§ PROBLEM DESCRIPTION:
Reproduce exactly, from the data that follows, the line with "Binder edits to", the line with "User: Would the", and every line that lies between them.

§ RECORD SET:
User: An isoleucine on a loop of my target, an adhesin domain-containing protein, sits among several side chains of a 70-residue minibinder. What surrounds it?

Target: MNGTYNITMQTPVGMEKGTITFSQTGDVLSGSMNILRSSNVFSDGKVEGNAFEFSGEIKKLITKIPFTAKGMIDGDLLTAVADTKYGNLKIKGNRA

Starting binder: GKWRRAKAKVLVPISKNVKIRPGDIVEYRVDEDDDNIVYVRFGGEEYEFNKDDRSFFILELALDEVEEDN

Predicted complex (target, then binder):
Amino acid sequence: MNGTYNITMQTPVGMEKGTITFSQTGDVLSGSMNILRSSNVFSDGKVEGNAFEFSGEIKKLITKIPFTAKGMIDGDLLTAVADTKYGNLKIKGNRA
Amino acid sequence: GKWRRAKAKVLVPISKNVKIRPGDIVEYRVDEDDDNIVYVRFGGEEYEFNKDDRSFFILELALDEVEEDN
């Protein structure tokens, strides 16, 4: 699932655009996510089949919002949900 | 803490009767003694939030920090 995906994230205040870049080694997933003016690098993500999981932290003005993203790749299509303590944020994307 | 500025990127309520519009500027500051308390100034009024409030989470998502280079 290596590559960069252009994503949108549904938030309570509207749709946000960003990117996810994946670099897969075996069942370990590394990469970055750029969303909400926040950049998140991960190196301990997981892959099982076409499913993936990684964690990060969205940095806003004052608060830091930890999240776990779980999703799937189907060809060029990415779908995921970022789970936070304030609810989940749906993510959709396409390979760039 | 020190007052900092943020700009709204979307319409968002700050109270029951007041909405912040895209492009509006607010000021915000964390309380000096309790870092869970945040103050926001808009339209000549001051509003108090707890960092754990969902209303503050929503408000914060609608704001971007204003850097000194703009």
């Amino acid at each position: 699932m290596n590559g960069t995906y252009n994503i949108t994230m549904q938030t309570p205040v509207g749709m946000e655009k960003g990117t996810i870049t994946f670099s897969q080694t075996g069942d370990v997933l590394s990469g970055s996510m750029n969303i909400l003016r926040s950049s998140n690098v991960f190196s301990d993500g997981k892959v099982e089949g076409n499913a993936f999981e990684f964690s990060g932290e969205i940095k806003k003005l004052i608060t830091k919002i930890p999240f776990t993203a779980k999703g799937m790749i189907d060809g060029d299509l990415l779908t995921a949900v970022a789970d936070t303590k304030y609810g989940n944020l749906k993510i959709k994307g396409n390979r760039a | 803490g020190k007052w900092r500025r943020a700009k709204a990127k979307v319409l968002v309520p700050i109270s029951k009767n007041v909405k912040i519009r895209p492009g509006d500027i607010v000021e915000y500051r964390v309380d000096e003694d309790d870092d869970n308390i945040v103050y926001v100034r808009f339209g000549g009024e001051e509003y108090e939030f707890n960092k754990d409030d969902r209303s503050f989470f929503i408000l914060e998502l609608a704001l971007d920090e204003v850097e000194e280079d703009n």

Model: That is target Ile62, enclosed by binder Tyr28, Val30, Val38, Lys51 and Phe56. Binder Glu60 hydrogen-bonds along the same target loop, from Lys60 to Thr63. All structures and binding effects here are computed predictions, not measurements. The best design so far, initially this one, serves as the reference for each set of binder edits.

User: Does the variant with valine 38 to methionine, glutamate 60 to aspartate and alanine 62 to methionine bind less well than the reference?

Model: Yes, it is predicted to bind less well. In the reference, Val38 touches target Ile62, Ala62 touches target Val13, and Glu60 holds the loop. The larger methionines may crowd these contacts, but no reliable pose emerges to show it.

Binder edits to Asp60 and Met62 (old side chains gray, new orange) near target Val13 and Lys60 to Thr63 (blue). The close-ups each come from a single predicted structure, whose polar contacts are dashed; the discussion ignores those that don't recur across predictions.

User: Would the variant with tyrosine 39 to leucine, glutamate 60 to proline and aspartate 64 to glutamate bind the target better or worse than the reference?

* * *

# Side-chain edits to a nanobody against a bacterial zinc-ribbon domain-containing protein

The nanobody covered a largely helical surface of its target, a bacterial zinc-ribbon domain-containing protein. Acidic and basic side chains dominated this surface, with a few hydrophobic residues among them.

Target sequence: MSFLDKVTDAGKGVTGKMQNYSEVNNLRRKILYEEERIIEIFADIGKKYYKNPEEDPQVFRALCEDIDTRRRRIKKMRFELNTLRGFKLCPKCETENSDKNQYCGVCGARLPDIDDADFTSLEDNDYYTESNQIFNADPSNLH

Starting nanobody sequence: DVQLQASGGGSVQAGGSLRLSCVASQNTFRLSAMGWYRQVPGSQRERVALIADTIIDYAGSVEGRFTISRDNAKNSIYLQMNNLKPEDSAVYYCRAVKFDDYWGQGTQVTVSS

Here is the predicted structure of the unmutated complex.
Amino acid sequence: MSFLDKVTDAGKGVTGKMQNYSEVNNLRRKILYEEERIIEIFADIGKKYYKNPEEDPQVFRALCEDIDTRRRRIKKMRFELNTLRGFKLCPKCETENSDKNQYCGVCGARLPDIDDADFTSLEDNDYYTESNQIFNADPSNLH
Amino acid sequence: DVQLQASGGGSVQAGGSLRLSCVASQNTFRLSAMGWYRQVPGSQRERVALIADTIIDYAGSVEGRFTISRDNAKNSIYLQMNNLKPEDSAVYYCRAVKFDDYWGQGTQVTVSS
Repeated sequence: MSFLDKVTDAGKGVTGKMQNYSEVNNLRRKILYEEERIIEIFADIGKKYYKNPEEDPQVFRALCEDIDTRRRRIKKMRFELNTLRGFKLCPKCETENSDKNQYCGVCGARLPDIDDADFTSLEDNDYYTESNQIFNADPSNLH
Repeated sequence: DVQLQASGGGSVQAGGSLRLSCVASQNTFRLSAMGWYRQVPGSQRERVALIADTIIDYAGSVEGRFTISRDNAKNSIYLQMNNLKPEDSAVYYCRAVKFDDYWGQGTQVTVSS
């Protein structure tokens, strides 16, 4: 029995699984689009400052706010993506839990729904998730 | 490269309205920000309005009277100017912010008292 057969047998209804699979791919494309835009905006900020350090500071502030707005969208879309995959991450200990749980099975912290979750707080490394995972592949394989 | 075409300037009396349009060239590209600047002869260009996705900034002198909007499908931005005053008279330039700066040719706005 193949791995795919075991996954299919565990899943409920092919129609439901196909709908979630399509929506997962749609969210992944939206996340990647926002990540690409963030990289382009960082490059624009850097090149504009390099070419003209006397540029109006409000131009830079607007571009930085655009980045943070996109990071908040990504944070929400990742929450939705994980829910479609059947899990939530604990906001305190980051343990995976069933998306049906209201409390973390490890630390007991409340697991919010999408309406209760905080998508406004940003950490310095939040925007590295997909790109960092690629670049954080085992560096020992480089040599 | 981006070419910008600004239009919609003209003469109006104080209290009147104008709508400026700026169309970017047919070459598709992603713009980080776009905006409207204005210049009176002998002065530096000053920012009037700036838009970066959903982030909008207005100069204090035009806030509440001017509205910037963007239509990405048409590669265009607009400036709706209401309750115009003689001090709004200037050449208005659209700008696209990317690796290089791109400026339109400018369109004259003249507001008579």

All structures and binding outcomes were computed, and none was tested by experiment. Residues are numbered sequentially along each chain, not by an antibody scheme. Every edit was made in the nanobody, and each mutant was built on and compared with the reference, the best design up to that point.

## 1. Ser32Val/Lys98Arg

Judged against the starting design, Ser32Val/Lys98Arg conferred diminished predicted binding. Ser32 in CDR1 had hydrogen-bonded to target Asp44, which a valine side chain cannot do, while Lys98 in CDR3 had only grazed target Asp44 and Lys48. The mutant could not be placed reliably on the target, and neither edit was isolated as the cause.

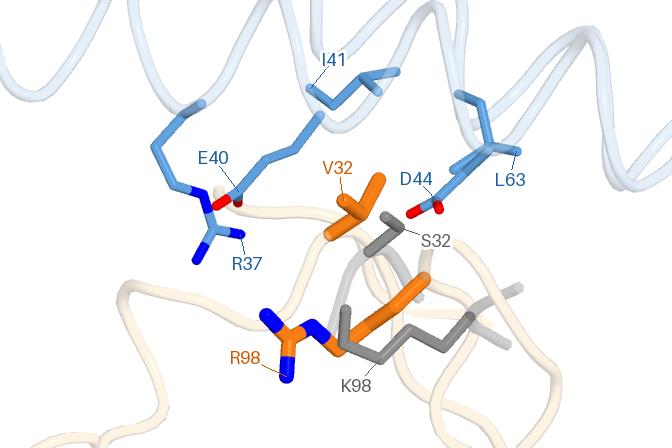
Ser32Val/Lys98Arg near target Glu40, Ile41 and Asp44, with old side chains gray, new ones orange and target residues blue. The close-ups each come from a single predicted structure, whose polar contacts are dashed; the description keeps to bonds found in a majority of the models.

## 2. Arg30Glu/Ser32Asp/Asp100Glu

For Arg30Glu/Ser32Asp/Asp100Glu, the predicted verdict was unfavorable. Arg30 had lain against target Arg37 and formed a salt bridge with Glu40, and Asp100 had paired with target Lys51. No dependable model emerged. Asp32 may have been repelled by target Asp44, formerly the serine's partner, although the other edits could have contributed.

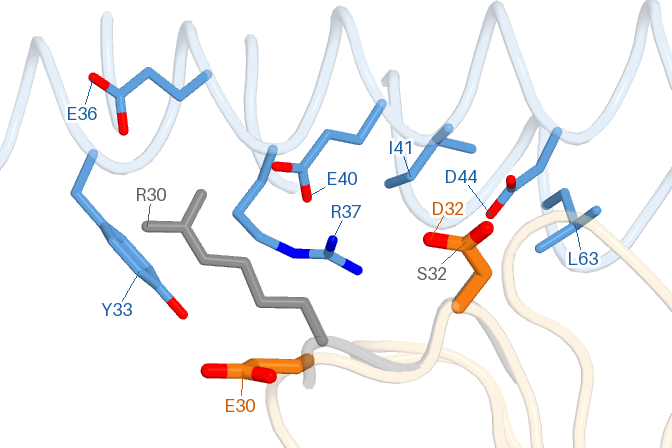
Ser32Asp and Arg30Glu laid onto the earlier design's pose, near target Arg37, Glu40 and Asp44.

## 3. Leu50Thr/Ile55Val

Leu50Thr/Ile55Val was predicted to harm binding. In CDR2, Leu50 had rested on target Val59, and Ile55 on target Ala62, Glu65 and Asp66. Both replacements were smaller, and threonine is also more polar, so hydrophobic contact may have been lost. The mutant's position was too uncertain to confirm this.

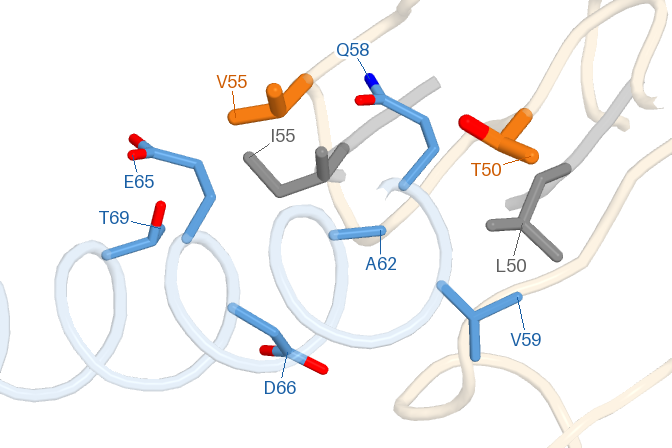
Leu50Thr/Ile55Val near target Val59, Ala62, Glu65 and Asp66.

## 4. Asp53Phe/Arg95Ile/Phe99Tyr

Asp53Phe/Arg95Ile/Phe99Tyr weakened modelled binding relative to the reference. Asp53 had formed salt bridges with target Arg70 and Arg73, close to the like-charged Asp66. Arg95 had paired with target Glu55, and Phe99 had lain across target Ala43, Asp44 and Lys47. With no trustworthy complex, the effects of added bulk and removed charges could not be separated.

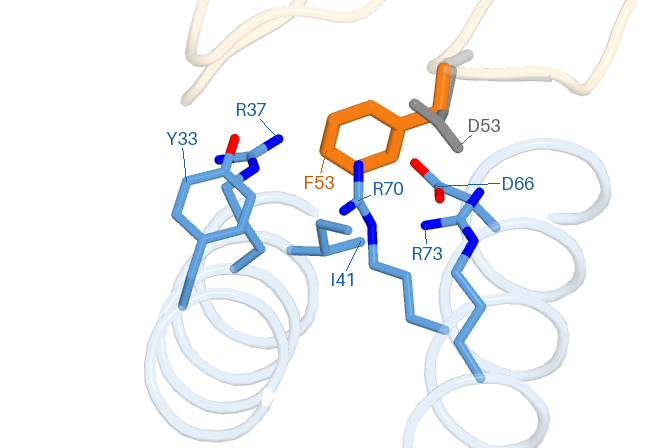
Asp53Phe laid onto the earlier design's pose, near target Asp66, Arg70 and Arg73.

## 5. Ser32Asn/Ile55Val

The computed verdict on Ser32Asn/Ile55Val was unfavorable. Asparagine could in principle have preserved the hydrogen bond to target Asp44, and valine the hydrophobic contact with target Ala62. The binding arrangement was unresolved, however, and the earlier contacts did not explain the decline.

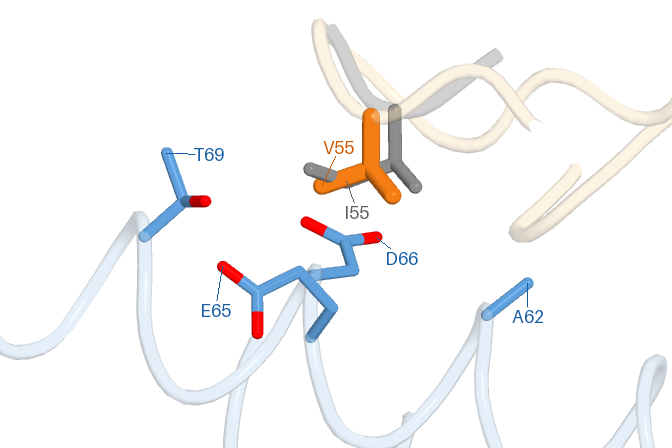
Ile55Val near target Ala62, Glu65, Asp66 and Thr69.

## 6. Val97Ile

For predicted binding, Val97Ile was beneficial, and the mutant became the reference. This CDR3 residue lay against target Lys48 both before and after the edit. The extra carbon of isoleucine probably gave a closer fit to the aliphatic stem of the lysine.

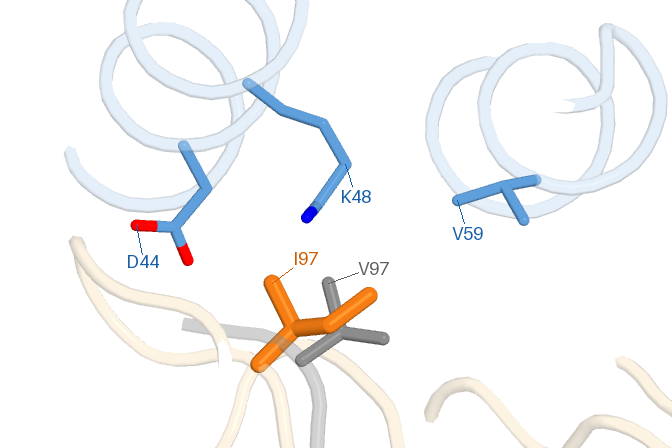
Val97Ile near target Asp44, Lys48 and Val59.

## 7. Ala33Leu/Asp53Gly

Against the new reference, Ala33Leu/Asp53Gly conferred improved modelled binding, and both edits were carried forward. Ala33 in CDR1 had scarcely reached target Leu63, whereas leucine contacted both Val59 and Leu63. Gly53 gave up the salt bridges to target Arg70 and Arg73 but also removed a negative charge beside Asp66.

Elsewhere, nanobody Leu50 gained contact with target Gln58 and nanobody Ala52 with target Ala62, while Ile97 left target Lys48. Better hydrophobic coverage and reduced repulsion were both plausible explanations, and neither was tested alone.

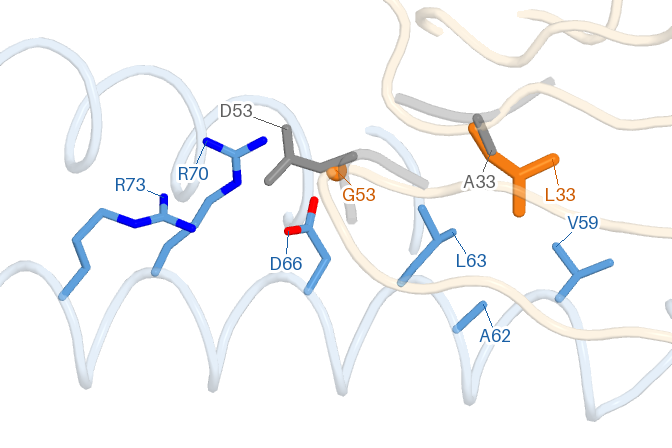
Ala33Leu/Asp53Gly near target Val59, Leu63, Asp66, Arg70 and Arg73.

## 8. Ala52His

§ RESULT BELOW:
Binder edits to Asp60 and Met62 (old side chains gray, new orange) near target Val13 and Lys60 to Thr63 (blue). The close-ups each come from a single predicted structure, whose polar contacts are dashed; the discussion ignores those that don't recur across predictions.

User: Would the variant with tyrosine 39 to leucine, glutamate 60 to proline and aspartate 64 to glutamate bind the target better or worse than the reference?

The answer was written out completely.